● **BRIEF**
What you return must be an exact copy of the lines in the listing below between the line holding "Tyrosine 65 to phenylalanine and" and the line holding "## Binder helix 2 and target Ser201 to Ile203", inclusive, and nothing more.

* * * * * * * * *

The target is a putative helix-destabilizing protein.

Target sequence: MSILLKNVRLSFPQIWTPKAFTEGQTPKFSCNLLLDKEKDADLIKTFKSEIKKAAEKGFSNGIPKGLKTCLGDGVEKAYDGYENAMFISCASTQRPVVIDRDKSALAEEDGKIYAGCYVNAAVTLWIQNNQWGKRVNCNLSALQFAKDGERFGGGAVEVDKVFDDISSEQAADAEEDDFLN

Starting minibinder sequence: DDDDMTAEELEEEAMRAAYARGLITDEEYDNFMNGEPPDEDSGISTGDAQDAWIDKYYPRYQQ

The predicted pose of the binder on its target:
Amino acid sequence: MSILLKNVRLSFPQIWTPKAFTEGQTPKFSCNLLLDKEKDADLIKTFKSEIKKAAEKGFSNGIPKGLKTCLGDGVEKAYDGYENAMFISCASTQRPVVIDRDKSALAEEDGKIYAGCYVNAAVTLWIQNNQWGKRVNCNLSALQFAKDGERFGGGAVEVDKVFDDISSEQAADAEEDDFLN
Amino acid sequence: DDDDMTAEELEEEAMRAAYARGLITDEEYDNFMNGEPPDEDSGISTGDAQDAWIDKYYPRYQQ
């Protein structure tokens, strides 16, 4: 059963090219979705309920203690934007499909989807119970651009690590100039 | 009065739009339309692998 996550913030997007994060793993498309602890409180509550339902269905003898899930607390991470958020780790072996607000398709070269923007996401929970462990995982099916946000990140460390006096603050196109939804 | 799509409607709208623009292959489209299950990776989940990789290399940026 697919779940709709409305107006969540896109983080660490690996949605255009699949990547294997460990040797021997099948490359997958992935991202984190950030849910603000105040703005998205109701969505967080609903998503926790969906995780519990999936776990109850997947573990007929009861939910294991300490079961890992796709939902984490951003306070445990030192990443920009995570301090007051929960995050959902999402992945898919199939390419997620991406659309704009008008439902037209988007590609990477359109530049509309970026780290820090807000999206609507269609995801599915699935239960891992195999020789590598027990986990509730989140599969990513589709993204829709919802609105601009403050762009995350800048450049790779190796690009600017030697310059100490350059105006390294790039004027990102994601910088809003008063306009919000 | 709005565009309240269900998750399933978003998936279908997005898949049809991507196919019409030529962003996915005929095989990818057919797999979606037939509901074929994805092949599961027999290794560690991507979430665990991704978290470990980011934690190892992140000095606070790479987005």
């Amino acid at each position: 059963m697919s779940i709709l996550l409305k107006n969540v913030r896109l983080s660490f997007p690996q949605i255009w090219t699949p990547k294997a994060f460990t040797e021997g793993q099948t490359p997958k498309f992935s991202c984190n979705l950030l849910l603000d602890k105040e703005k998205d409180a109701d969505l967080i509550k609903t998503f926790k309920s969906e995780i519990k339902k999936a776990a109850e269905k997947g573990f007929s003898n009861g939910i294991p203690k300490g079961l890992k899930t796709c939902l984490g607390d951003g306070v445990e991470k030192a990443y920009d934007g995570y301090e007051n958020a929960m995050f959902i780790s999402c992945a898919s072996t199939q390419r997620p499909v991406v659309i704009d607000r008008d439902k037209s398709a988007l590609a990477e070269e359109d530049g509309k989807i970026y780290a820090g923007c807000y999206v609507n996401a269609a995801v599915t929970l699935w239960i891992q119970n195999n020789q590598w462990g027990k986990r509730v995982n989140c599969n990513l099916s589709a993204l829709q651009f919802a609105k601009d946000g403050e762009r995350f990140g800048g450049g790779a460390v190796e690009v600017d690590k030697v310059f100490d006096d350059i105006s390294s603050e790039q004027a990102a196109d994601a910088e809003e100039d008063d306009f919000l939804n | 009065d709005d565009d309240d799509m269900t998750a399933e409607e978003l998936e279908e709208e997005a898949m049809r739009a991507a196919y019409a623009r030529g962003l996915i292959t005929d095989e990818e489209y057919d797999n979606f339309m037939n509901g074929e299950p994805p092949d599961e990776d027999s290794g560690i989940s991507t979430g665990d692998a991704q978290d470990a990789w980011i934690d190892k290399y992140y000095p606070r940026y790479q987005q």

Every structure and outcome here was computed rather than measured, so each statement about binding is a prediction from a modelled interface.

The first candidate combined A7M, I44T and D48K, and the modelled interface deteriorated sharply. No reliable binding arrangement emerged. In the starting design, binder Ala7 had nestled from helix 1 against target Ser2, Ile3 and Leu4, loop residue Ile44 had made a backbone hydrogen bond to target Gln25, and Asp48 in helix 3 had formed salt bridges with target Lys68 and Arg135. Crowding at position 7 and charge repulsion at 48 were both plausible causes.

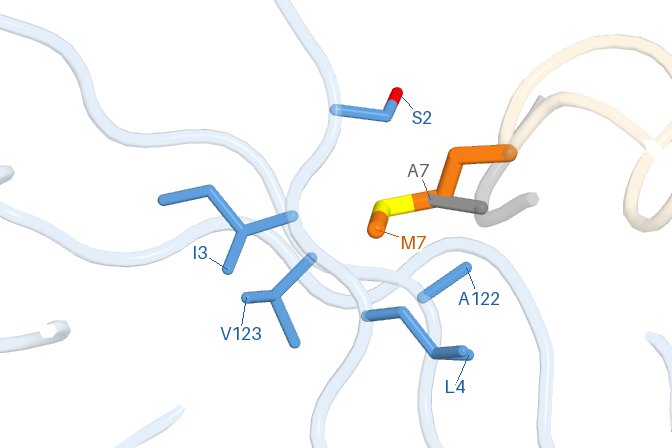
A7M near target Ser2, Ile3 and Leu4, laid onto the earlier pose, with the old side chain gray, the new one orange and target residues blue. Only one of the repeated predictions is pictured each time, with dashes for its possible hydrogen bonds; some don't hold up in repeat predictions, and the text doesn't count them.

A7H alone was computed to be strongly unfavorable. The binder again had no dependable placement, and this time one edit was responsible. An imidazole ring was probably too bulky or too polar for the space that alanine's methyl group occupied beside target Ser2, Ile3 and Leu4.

* * * * * * * * *

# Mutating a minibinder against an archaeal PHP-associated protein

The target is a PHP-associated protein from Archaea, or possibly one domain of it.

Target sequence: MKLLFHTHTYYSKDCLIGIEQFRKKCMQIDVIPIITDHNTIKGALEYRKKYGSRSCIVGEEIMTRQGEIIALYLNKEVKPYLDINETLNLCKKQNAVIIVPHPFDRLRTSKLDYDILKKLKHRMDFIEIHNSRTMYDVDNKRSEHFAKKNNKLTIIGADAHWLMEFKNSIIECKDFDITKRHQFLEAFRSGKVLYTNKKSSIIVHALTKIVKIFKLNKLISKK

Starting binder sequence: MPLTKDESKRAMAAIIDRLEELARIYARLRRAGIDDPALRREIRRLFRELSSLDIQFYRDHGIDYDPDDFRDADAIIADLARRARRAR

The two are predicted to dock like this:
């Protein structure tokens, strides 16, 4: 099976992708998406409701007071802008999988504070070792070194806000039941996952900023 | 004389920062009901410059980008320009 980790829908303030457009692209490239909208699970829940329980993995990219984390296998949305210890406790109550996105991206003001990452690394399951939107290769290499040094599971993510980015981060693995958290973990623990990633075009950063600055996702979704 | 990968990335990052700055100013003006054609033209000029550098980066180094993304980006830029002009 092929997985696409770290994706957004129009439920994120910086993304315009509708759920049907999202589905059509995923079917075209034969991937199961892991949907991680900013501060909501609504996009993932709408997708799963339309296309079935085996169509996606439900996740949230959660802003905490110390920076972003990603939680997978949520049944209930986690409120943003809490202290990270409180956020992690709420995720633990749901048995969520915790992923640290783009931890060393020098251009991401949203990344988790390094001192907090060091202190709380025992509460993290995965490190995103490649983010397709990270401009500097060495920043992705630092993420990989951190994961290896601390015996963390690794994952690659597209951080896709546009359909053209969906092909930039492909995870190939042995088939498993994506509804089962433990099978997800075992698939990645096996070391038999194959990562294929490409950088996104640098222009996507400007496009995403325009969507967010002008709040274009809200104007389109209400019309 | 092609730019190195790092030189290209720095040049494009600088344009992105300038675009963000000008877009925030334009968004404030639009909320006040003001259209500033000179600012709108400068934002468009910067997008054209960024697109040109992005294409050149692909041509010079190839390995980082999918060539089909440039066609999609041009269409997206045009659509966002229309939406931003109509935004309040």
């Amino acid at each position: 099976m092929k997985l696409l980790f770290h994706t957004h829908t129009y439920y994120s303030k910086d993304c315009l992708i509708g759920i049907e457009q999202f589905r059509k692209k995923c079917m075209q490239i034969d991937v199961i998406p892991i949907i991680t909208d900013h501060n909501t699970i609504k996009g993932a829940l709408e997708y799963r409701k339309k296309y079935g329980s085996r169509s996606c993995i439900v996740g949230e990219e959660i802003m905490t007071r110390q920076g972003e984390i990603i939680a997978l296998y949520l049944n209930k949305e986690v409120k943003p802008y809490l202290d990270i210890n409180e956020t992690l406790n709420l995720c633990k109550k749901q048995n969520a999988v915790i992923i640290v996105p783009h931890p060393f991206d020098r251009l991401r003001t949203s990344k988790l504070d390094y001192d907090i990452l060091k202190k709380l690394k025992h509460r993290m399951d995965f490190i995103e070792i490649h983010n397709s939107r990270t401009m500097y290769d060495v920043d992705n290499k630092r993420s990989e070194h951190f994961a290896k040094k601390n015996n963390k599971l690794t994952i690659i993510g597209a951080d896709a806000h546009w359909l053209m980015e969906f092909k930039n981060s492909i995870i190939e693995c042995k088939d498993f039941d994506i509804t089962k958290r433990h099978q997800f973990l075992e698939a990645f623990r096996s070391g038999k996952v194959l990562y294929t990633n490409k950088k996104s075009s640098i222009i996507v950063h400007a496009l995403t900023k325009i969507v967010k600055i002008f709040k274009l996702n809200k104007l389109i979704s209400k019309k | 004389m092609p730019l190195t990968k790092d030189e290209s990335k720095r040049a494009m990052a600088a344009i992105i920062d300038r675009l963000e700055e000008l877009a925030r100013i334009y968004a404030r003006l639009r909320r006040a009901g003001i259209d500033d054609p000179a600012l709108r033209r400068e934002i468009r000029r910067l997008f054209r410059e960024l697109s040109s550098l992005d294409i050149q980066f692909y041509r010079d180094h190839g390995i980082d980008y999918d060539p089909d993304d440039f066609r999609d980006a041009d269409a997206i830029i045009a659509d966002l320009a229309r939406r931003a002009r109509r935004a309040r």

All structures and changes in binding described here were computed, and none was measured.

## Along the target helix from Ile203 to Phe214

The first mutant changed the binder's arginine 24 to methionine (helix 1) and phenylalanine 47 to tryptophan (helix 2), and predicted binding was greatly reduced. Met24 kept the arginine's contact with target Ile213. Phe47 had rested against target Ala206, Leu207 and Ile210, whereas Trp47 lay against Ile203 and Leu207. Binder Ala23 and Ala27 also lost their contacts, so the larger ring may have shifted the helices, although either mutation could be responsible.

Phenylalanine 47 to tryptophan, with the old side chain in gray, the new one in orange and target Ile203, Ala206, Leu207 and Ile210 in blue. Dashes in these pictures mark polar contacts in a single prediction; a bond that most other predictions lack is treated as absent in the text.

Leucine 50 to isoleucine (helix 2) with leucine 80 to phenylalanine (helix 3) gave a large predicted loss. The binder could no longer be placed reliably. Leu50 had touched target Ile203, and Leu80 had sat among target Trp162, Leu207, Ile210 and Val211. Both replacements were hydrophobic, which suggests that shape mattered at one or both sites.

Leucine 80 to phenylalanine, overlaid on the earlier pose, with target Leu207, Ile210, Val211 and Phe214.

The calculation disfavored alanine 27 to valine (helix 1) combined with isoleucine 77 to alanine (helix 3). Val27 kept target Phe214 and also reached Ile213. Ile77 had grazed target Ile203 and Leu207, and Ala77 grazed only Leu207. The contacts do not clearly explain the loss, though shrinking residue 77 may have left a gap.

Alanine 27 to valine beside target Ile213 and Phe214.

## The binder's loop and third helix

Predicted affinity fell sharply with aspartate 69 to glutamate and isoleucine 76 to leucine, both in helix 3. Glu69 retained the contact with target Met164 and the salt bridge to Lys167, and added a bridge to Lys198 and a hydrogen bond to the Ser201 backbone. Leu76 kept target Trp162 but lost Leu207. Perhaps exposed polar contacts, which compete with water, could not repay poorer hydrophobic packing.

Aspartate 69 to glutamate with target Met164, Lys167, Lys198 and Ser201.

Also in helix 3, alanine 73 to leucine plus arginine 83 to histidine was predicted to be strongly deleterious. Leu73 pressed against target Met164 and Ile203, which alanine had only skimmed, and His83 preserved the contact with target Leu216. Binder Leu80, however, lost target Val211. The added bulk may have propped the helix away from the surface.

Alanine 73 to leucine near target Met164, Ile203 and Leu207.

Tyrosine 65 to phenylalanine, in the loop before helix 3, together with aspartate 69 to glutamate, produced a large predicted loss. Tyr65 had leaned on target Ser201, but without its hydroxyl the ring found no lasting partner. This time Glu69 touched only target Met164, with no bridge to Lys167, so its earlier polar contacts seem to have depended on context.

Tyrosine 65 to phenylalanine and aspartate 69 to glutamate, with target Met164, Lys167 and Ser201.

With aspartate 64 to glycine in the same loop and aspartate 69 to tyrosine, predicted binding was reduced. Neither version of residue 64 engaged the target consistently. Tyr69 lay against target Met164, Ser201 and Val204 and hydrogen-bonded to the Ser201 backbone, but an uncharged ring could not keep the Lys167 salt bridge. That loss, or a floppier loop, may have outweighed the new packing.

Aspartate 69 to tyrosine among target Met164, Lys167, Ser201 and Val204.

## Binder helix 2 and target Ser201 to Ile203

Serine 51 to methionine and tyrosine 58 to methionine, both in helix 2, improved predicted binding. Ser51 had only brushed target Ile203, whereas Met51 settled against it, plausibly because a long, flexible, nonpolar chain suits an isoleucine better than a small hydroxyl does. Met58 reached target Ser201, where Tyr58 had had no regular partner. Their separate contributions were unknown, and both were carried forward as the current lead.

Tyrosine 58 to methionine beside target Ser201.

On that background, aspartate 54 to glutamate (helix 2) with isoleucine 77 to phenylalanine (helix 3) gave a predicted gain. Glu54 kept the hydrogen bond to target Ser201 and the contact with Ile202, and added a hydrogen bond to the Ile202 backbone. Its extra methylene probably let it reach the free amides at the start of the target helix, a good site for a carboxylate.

* * * * * * * * *

● **RESULT**
Tyrosine 65 to phenylalanine and aspartate 69 to glutamate, with target Met164, Lys167 and Ser201.

With aspartate 64 to glycine in the same loop and aspartate 69 to tyrosine, predicted binding was reduced. Neither version of residue 64 engaged the target consistently. Tyr69 lay against target Met164, Ser201 and Val204 and hydrogen-bonded to the Ser201 backbone, but an uncharged ring could not keep the Lys167 salt bridge. That loss, or a floppier loop, may have outweighed the new packing.

Aspartate 69 to tyrosine among target Met164, Lys167, Ser201 and Val204.

## Binder helix 2 and target Ser201 to Ile203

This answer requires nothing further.